In this month of tenderness one of the important lessons we can learn, is how to take care of ourselves. So often we put others first, and there are times when this is not an option, though if this becomes a habit, the results can be taxing. In order to be good caregivers, and attentive partners/friends/co-workers/siblings, we must consider how to fill our own reserves. The investment in our own mental, physical and spiritual health leads to our own resilience.

The beautiful thing about self-care and about tenderness, is that, much like yoga, there is NO one-sized fits all method. The National Alliance on Mental Illness (NAMI) gives us some guidelines to structure our self-care plan:

  1. Engage in Physical Health:
    1. Exercise Daily: Consider yoga, walking, hiking (whatever fits your mold)
    2. Eat Well: consider mindful eating (or maybe an Ayurvedic perspective)
    3. Sleep: Get enough
    4. Practice Relaxation Exercises: may we suggest meditation, yoga nidra, a calming pranayama practice of your choosing.
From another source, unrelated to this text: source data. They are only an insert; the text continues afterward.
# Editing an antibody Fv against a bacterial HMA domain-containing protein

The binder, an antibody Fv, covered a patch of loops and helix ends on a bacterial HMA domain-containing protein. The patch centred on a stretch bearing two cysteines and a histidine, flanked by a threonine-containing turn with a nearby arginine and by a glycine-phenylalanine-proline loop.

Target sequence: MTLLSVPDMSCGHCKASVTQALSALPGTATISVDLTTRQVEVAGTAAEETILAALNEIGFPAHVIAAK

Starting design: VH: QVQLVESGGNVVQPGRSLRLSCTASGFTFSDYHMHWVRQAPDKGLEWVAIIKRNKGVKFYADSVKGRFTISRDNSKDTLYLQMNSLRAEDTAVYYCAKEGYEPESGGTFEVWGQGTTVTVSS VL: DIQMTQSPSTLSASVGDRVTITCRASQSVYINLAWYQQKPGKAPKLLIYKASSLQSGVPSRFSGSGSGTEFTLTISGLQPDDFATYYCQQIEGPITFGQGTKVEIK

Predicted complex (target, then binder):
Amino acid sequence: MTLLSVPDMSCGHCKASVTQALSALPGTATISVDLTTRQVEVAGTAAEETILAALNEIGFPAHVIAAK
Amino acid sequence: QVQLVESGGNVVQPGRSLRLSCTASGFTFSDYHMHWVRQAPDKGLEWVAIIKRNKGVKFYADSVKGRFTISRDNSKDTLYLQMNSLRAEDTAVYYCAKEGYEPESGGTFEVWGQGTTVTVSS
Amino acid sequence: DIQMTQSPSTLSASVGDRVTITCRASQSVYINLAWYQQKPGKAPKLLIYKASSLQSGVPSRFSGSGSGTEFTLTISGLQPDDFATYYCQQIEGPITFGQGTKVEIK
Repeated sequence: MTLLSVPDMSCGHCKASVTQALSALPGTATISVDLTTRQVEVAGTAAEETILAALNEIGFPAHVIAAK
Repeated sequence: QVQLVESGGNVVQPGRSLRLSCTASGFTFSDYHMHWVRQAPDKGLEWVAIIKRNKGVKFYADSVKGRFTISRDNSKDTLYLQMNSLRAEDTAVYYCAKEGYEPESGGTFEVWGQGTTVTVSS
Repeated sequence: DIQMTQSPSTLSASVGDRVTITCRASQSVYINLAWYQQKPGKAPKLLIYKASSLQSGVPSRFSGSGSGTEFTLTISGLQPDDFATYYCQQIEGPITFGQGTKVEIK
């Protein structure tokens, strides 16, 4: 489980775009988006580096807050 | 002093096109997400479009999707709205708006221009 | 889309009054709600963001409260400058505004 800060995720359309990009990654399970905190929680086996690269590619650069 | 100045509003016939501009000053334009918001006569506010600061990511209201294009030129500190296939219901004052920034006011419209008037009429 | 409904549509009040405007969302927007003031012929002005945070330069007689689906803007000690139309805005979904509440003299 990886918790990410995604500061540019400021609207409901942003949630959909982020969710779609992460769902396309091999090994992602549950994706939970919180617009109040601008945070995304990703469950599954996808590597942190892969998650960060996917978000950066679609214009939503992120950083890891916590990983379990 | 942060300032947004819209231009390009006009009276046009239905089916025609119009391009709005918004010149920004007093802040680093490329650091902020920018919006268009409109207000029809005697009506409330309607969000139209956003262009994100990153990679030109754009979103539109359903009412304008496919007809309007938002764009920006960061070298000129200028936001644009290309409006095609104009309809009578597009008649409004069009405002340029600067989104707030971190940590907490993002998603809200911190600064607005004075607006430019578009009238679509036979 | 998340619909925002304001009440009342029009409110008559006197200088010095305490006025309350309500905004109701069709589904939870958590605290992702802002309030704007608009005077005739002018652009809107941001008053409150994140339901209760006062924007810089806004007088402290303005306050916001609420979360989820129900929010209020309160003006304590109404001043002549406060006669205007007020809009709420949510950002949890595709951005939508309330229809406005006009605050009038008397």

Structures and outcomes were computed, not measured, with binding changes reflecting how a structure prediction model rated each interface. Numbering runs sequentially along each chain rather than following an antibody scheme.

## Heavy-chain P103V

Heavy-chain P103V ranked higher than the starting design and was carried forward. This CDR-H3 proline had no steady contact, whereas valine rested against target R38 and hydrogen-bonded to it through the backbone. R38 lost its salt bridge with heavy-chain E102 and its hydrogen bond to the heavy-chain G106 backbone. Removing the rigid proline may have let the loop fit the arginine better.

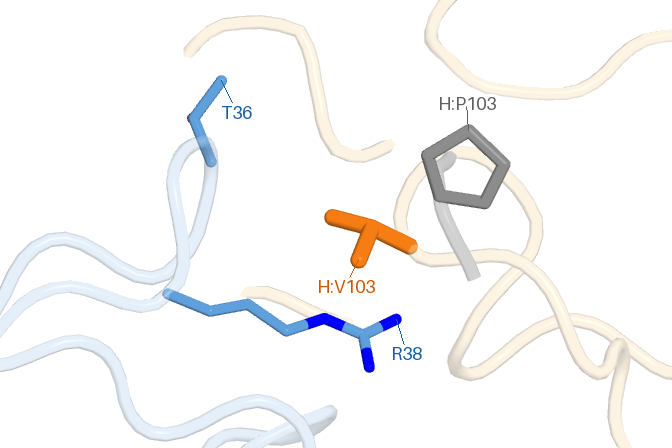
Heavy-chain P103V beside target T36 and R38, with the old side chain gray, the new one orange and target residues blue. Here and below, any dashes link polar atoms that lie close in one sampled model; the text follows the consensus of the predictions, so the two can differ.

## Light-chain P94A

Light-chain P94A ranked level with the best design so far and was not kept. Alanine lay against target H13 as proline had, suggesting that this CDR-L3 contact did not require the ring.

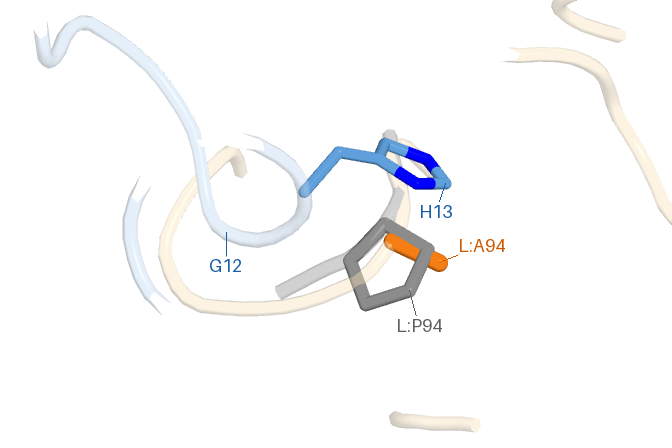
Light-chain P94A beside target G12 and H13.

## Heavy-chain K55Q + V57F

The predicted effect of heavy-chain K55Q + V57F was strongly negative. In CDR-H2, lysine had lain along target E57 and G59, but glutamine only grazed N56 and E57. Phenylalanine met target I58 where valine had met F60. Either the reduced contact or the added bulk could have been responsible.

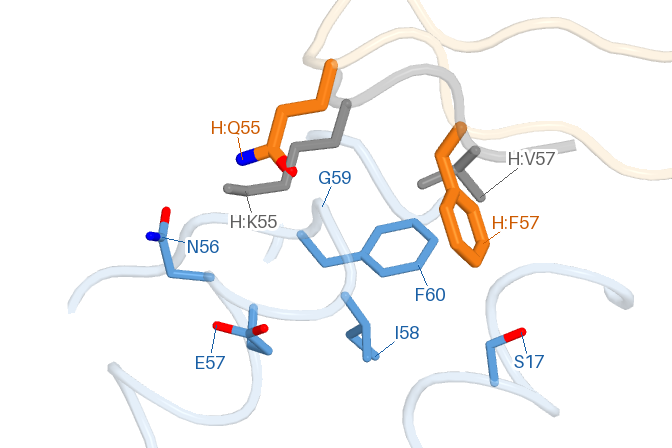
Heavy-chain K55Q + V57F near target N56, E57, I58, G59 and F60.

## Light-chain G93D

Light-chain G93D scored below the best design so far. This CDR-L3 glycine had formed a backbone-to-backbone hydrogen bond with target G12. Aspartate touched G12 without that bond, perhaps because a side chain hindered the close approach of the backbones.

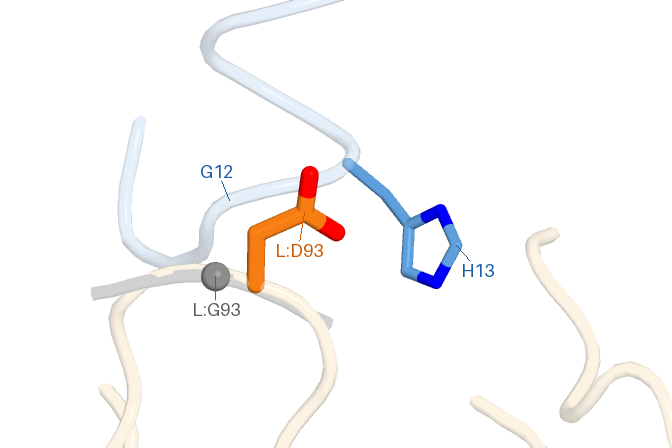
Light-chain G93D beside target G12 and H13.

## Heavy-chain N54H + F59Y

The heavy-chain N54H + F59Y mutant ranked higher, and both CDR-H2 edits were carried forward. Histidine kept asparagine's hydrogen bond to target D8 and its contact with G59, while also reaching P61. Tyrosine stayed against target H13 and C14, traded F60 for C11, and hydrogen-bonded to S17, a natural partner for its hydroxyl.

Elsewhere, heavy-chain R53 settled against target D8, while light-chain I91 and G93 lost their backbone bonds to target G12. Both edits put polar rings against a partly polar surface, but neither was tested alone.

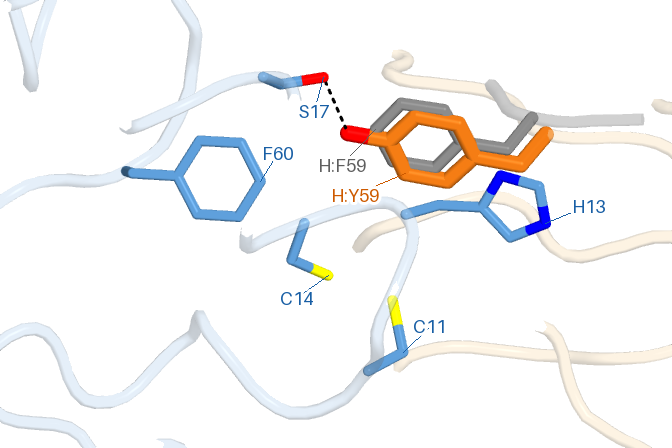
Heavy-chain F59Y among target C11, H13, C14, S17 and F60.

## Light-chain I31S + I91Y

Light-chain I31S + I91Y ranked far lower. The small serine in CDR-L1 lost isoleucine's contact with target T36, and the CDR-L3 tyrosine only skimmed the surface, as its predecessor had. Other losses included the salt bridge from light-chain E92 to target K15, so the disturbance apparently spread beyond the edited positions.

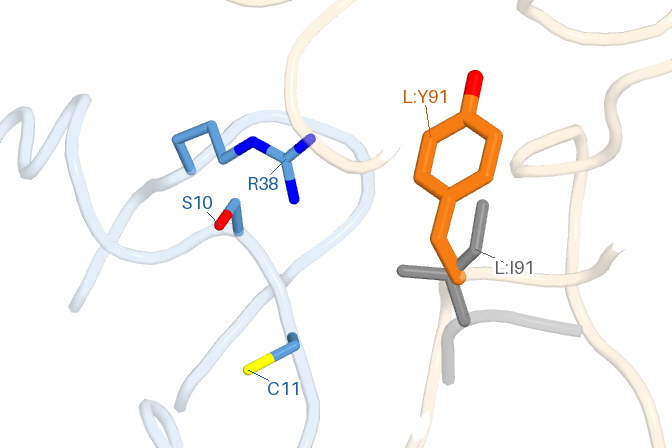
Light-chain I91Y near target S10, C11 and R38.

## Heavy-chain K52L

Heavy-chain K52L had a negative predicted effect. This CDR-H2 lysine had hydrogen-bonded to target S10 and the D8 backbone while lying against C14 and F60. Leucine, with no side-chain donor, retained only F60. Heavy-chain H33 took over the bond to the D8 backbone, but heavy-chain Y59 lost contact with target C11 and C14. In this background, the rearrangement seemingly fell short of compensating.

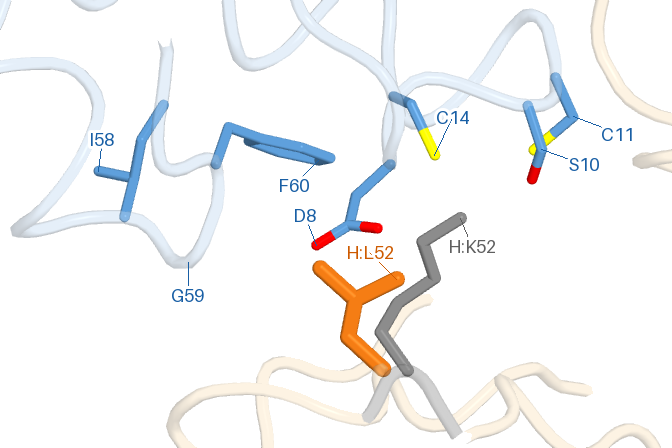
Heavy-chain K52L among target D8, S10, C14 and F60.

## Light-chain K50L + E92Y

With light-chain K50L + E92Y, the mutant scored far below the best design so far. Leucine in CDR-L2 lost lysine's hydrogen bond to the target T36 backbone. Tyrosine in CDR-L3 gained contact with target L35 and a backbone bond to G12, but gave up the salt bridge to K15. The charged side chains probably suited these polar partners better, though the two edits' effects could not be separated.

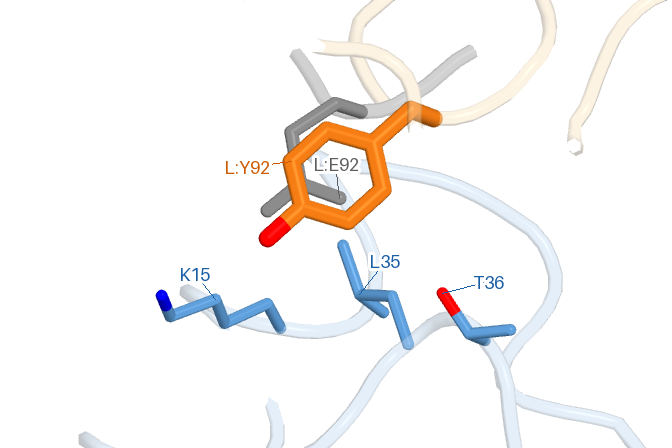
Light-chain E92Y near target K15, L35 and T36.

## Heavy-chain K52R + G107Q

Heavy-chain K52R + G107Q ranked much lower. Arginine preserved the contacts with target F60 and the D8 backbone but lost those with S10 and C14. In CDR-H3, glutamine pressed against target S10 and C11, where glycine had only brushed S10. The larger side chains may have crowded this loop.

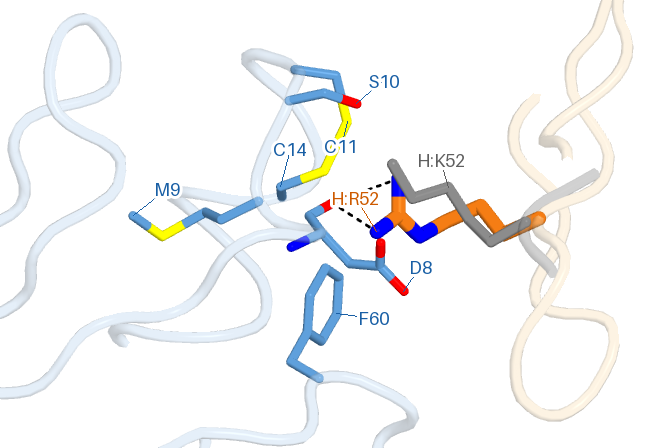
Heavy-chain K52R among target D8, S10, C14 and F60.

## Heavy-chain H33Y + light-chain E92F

Even a few breaths of anumloma viloma or bee breath can be helpful to invite relaxation into your world.
    5. Avoid alcohol and drugs: Those these depressants can feel like relaxation, at times of stress they can often add to the feeling of overwhelm.
  2. Recharge Yourself! So often in our classes we thank ourselves, or the universe, for our participation in this space. Taking time for renewal, for self, can cause guilt and judgement. Allowing ourselves tiny, or grand indulgences is an important part of our own well-being and our own ability to move forward in a safe and healthy way.
  3. Practice Good Mental Habits. In yoga, and especially at Verapose, we strive to cultivate a space of Mindfulness, a place that returns us to the present moment, to a place that is both grounding and limitless. Deciding how we will support our own mental well-being is important!
  4. Notice the Positive. As reference in Buddha’s Brain and many other studies on the brain, the tendency to slide into the negative is hard-wired into how we behave. We can train ourselves to lean towards the positive. We can integrate the mindful noticing of our thought patterns and develop a pattern of kindness… I promise you other people will notice (you may even get a Yoda nickname 😉

How can you be tender to yourself in the next week? I am currently reading Girl, Wash Your Face and one thing that has stuck with me is a segment where Rachel talks about making promises to ourselves. Can you promise yourself 3 moments or acts of self-care before next Friday?

For accountability: I promise to: sit and read for 1 hour total! Run three times (I got myself a treadmill for Christmas… GO SELF-CARE. Lol. And do my essential oil face mask I have been staring at for months… And GO.